Quando si presenta l’occasione di un lavoro, Clementina tentenna. È l’affascinante professore di francese che glielo propone. Se Clementina è stata così brava a insegnare a casa ai suoi figli prima di iscriverli alla scuola pubblica, perché non accetta di dare lezioni a ragazzi che fanno fatica ad imparare? È per onestà che Clementina è incerta. Lei non è una maestra, lei non ha nessun diploma, ha solo un metodo empirico e ore di studio notturno.

Infine Clementina accetta, prima sono pochi studenti che vengono a casa sua e studiano insieme ai suoi figli, poi viene adattata una stanza della grande casa, poi si iscrivono anche delle ragazze. I risultati di questi studenti agli esami sono eccellenti, i professori non riescono a credere che quelle giovani menti si siano schiuse come per miracolo. Per alcuni casi Clementina deve imporsi con i genitori perché permettano al figlio o alla figlia di continuare a studiare- non vogliono o non possono pagare? Poco importa. Si creerà un legame stretto tra la maestra e i ‘suoi ragazzi’.

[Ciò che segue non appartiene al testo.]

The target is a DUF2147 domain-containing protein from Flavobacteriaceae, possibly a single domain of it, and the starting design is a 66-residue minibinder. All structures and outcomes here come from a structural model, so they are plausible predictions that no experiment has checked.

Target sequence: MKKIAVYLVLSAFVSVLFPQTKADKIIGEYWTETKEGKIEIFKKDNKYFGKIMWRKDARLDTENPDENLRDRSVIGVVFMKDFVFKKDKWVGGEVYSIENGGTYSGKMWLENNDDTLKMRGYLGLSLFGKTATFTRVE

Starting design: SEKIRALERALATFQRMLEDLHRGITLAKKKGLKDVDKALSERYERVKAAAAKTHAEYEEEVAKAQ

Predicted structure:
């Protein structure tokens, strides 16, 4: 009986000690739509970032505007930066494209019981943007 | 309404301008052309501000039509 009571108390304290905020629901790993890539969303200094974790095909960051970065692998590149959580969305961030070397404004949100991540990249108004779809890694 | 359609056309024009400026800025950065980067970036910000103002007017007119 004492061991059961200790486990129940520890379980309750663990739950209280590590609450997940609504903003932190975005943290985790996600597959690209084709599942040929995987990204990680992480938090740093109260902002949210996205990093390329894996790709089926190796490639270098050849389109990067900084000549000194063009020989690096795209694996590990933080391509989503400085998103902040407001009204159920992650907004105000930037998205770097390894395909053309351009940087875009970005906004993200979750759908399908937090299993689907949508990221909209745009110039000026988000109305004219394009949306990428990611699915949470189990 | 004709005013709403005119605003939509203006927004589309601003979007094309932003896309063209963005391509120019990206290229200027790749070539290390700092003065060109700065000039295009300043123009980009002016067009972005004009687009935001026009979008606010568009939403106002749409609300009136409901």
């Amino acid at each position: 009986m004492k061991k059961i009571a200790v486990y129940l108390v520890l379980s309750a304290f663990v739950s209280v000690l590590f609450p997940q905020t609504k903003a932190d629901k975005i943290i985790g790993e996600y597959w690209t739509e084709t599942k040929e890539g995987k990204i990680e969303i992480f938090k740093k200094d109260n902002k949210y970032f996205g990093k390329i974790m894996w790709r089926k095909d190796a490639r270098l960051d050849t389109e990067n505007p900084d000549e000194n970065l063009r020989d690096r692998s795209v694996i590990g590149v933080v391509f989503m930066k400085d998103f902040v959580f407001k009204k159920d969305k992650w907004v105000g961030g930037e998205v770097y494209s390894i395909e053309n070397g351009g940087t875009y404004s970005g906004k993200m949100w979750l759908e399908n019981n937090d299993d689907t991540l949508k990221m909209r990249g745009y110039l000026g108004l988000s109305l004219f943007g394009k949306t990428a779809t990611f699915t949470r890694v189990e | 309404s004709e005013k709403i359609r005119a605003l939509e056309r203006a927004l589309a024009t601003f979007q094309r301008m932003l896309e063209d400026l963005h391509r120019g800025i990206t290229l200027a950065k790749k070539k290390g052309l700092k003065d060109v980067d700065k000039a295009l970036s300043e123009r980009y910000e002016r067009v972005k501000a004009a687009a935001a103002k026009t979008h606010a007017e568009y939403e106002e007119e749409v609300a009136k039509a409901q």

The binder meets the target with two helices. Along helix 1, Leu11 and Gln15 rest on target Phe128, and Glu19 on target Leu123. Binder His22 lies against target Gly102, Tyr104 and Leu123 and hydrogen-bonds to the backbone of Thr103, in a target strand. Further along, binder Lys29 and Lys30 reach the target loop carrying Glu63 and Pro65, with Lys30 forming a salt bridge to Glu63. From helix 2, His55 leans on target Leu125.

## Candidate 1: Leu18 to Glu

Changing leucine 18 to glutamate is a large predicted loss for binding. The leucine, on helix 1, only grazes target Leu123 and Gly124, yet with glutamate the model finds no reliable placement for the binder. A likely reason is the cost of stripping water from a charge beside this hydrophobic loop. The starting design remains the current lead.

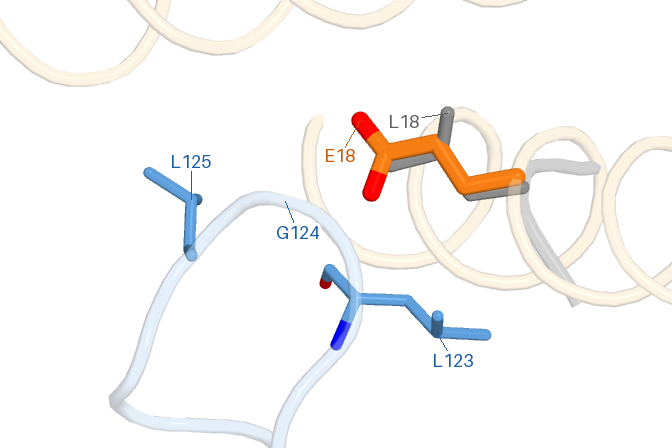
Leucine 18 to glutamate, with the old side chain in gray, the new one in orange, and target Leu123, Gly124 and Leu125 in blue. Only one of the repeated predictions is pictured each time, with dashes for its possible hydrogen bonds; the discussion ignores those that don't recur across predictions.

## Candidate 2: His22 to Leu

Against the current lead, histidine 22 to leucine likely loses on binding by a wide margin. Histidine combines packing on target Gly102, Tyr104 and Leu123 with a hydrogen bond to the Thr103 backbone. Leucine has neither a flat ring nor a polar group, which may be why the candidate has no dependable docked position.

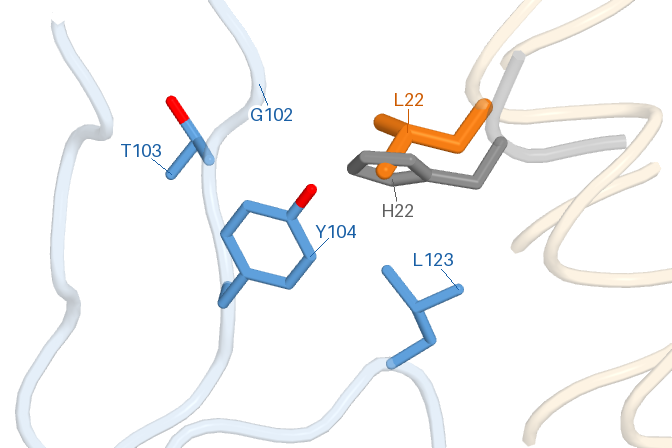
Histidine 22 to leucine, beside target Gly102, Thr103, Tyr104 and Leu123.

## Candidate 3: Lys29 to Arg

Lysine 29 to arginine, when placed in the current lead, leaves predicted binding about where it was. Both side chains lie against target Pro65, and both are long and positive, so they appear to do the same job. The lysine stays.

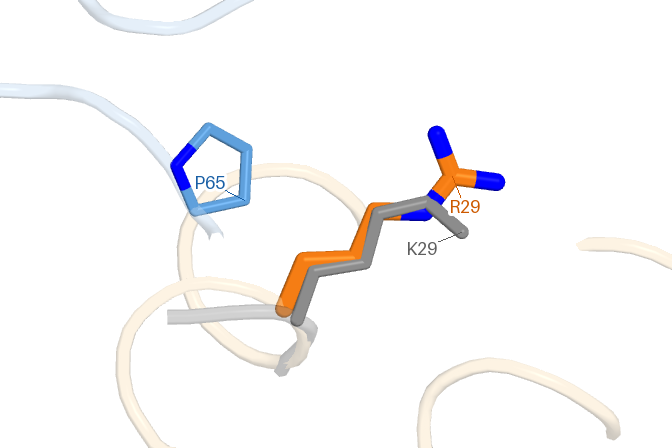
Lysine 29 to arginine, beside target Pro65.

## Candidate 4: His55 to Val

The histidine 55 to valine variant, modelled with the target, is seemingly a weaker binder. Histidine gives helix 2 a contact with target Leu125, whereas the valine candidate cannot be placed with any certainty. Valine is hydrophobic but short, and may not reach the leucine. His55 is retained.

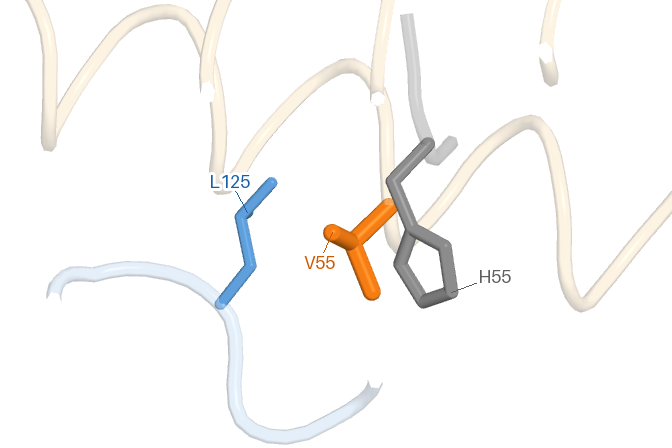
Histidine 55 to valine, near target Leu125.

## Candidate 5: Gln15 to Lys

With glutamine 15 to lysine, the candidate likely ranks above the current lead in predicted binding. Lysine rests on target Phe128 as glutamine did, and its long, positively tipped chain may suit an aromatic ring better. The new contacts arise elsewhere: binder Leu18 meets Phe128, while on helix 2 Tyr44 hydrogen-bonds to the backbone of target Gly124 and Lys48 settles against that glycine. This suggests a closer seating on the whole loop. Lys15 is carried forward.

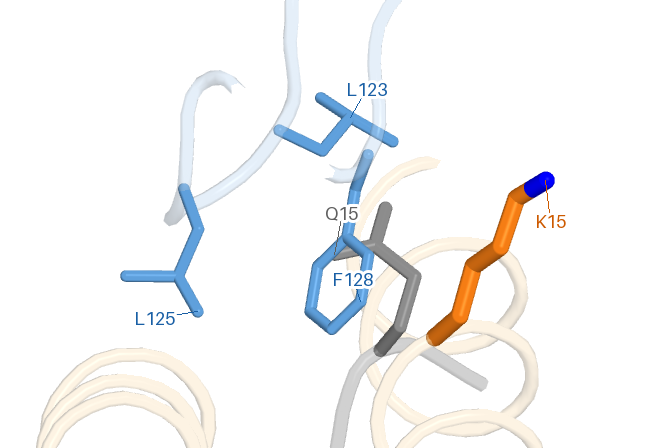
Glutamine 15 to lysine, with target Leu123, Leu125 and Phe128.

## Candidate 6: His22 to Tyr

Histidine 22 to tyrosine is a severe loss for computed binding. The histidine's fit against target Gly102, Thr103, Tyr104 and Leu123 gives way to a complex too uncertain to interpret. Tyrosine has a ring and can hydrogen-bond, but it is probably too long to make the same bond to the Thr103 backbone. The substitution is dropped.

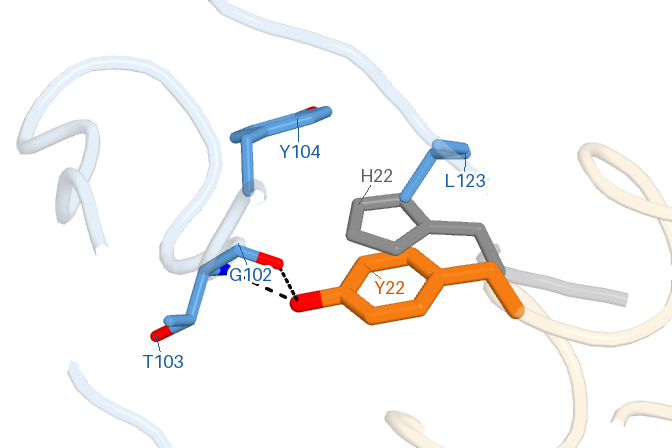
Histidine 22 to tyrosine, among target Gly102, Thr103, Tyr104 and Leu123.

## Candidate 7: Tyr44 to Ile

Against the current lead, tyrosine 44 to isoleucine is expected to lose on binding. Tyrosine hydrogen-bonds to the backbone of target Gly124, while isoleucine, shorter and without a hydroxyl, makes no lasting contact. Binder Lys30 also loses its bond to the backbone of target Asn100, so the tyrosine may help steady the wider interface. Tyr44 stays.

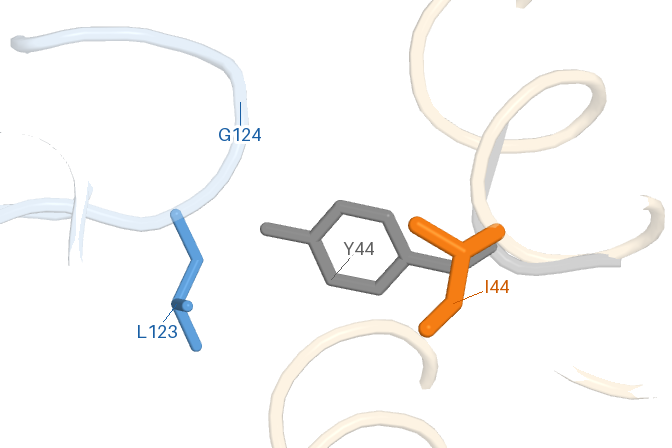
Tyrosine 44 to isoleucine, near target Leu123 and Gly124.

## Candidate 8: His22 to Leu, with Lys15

   Clementina insegnante e Clementina madre e sorella- sono due aspetti della sua personalità, due filoni narrativi perfettamente armonizzati. Lei aveva promesso al marito che non si sarebbe risparmiata, che avrebbe fatto studiare i figli, che li avrebbe aiutati a trovare la loro strada. Faranno scintille tutti e tre- il primogenito diventerà professore universitario, il minore diventerà avvocato e farà conoscere a Clementina la gioia di diventare nonna, Emira studierà lettere, è la figlia complessata per non essere bella, sempre in rapporto conflittuale con la madre.


    E lei, Clementina, come donna? Non ha mai smesso l’abito nero dopo la morte dell’amato marito, la sua unica gloria sono i lunghi capelli che tardano ad imbiancare. È una donna fiera, orgogliosa, volitiva e caparbia che neppure i numerosi lutti riescono a piegare. Non si permette di cedere al sentimento, Clementina. È chiaro che il professore di francese è innamorato di lei, forse anche lei lo è di lui, ma l’obbligo di fedeltà al marito è più forte. Forse non vuole sostituire la figura paterna per i suoi figli con quella di un altro uomo e comunque ha chiuso il suo cuore, ha sostituito l’amore con una missione.

    Sullo sfondo scorrono le vicende dell’Italia, della prima e della seconda guerra mondiale, del Referendum per la Repubblica. Clementina assiste, le vive solo in quanto si riflettono sulla sua famiglia, ma anche questa è una esperienza che molte, moltissime donne, prese dalle cure quotidiane, possono condividere.

    La narrativa alterna un tempo presente con quella del passato- quando nel presente si allude a qualcuno che non c’è più, verremo a sapere dopo, riandando indietro negli anni, che cosa è successo. Qualche inflessione dialettale leccese aggiunge un pizzico di colore in questa storia che si legge di volata, con una protagonista dal dolce nome antiquato che non possiamo non ammirare.